After two weeks of falling victim to the numerous technological glitches of HealthCare.gov, unsuccessful troubleshooting with online customer care, and long waits to speak with customer service over the telephone, I finally made contact with an actual human being.

“Just go on Medicaid,” the HealthCare.gov customer service representative told me. “With you and your spouse’s income, you will be eligible.”

“Are there any other options?” I replied.

“Pay the full rate,” the representative said bluntly.

The full rate is no longer affordable. According to the Manhattan Institute, the Affordable Care Act is expected to raise individual premiums by an average of 41 percent, leading to higher average costs in 41 of 50 states. To make matters worse, the highest rate increase for any demographic is males in their mid 20s, who will see premiums rise by an astounding 77 percent.

With healthcare premiums simply unaffordable, the only other choice available was to enroll in Medicaid.

Because my wife and I are both graduate students, we live primarily off of student loans and infrequent odd jobs. We do not have any elaborate expenses, but we certainly are not struggling. We have our own car, we occasionally go on vacations and we frequently eat out at restaurants. Needless to say, we certainly are not the typical family in need of Medicaid.

Yet, according to the ACA’s guidelines, we have found ourselves in the position of having to decide between paying a premium we cannot afford or benefiting from massive subsidies paid for by taxpayers — when I could and should be contributing to the cost of insurance. The more experience I have with the Health Insurance Marketplace, the more it looks like nothing more than a thinly veiled expansion of Medicaid.

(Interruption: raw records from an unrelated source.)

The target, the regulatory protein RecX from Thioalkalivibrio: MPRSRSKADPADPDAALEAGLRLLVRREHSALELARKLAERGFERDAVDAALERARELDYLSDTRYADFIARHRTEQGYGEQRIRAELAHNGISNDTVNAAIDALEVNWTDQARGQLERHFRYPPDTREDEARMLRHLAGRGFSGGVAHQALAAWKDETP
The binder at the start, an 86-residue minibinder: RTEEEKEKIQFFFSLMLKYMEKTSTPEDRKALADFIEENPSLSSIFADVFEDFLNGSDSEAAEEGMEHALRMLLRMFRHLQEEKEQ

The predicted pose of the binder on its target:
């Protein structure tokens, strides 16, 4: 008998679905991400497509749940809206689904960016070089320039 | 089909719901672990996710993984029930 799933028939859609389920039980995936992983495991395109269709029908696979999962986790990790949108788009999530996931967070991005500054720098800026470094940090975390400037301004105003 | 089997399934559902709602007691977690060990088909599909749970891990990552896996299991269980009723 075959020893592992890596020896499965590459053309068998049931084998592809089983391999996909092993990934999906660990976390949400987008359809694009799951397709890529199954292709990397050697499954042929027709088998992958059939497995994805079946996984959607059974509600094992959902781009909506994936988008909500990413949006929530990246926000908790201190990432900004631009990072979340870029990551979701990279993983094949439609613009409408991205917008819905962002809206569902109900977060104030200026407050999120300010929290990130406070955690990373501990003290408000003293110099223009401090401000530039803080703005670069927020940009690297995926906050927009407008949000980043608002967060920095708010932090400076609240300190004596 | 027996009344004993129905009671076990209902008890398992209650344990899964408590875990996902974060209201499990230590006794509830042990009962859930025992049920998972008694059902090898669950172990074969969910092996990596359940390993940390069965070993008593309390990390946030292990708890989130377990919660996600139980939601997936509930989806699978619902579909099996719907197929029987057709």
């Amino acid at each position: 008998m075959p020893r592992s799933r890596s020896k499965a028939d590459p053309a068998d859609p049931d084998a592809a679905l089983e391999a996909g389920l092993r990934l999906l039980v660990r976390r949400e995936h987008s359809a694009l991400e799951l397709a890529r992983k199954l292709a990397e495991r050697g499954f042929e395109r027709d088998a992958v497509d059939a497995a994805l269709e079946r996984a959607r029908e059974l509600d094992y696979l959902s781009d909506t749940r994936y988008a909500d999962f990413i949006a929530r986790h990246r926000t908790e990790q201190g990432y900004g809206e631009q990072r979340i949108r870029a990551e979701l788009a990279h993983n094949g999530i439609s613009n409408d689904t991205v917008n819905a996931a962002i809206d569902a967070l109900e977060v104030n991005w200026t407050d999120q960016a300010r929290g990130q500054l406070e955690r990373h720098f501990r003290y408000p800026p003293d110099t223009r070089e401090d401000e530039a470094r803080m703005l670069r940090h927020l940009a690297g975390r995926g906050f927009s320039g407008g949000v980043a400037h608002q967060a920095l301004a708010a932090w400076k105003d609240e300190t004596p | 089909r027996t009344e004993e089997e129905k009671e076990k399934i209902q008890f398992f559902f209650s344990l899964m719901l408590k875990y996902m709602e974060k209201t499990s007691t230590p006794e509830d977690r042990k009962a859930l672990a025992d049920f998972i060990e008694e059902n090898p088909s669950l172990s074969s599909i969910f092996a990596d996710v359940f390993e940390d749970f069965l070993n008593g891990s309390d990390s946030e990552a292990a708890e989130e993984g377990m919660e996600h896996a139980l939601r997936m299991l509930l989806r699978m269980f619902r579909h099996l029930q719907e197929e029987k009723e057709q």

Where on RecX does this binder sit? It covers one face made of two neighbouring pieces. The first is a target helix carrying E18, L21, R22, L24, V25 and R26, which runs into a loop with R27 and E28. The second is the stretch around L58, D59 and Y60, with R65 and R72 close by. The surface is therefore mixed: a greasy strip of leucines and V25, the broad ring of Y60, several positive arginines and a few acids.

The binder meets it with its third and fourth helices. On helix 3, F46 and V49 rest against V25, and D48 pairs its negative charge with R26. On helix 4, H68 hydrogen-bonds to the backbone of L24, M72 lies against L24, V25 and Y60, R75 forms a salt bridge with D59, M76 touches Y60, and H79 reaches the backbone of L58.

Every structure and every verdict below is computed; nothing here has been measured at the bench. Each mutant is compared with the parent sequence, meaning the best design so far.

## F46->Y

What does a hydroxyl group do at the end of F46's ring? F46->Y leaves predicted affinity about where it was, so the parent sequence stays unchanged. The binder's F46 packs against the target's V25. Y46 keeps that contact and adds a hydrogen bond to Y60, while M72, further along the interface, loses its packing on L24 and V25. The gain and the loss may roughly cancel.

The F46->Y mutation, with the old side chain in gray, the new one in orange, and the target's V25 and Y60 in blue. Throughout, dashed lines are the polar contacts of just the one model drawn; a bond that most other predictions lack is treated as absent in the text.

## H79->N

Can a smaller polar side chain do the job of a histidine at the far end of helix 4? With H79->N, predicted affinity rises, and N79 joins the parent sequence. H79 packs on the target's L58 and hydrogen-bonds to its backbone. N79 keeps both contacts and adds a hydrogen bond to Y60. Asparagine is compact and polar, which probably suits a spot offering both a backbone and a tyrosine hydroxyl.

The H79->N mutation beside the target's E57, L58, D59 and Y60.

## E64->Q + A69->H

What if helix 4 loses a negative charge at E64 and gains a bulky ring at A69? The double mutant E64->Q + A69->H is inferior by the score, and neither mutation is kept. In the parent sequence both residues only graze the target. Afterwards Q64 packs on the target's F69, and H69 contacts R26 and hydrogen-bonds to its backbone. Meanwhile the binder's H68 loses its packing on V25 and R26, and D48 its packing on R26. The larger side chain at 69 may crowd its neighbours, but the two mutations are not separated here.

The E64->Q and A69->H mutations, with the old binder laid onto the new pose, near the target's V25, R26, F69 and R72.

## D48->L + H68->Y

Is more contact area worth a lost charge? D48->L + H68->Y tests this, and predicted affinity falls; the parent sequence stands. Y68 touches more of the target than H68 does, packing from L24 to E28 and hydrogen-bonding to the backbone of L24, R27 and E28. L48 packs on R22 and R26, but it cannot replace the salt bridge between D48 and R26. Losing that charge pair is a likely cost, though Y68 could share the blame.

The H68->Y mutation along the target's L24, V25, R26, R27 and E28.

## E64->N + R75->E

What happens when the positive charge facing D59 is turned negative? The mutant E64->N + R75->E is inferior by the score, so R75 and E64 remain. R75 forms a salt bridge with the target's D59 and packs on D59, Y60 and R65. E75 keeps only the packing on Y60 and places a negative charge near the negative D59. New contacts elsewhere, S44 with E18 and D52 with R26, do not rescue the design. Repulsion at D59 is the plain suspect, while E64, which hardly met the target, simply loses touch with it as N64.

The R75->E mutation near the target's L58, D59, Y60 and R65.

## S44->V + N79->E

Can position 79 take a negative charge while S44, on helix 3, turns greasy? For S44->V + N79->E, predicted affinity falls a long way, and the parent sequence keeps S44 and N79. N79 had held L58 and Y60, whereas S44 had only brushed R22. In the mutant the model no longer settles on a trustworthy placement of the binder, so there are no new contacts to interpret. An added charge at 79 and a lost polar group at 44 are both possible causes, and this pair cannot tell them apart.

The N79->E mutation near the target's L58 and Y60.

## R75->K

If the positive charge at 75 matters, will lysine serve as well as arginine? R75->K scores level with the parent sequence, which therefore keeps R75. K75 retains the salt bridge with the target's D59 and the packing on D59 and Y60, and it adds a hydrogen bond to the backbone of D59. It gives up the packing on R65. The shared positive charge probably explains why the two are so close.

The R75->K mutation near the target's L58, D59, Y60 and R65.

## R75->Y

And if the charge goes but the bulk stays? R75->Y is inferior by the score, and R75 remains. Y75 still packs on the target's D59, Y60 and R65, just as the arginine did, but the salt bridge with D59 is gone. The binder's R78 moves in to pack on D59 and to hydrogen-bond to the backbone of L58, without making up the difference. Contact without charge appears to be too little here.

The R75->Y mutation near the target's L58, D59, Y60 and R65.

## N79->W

Evidence of this argument rests in the data itself. According to Medicaid.gov’s November report, 27 percent of people applying for insurance in the Health Insurance Marketplace were determined to be eligible for Medicaid. That means that in a little over a month, nearly 400,000 people were offered enrollment in Medicaid who were not already in the system.


Last year, I used my limited income and student loans to pay for my own health insurance policy. This year, despite having more money in my pocket than I did a year ago, I am now being told that I am eligible for Medicaid. I went from a contributor to the healthcare system to an unnecessary burden upon it in just a few short weeks.

I’ve seen the frustrated, tired and scared faces of low-income Americans who are truly in need of government assistance in multiple healthcare clinics where my wife has volunteered during medical school — and I could not stand the thought of taking government assistance. Contrary to popular belief, I know the federal government has limited resources, and although nearly free health insurance sounds like a fantastic deal, more money in my pocket ultimately leads to less assistance for those people who truly need it.

So faced with the choice of paying a premium I could not afford or with joining Medicaid, I opted for a third option: short-term private health insurance.

Unlike the previous two plans, short-term health insurance, especially for young and healthy Americans, offers lower rates than plans provided in the government-run Health Insurance Marketplace. It also allows me the opportunity to contribute to the costs of my insurance so that I am not an unnecessary burden on an already strained system.

There are millions of Americans in need of medical assistance, and something had to be done to help those who cannot help themselves. But, when all the dust has cleared from the ACA’s implementation, what kind of a system will be in place? Will we have a program that finally addresses the numerous problems the health insurance system has faced for generations, or will we be stuck with a nightmarish bureaucracy that transforms paying contributors into unnecessary Medicaid recipients? It’s starting to look like the latter.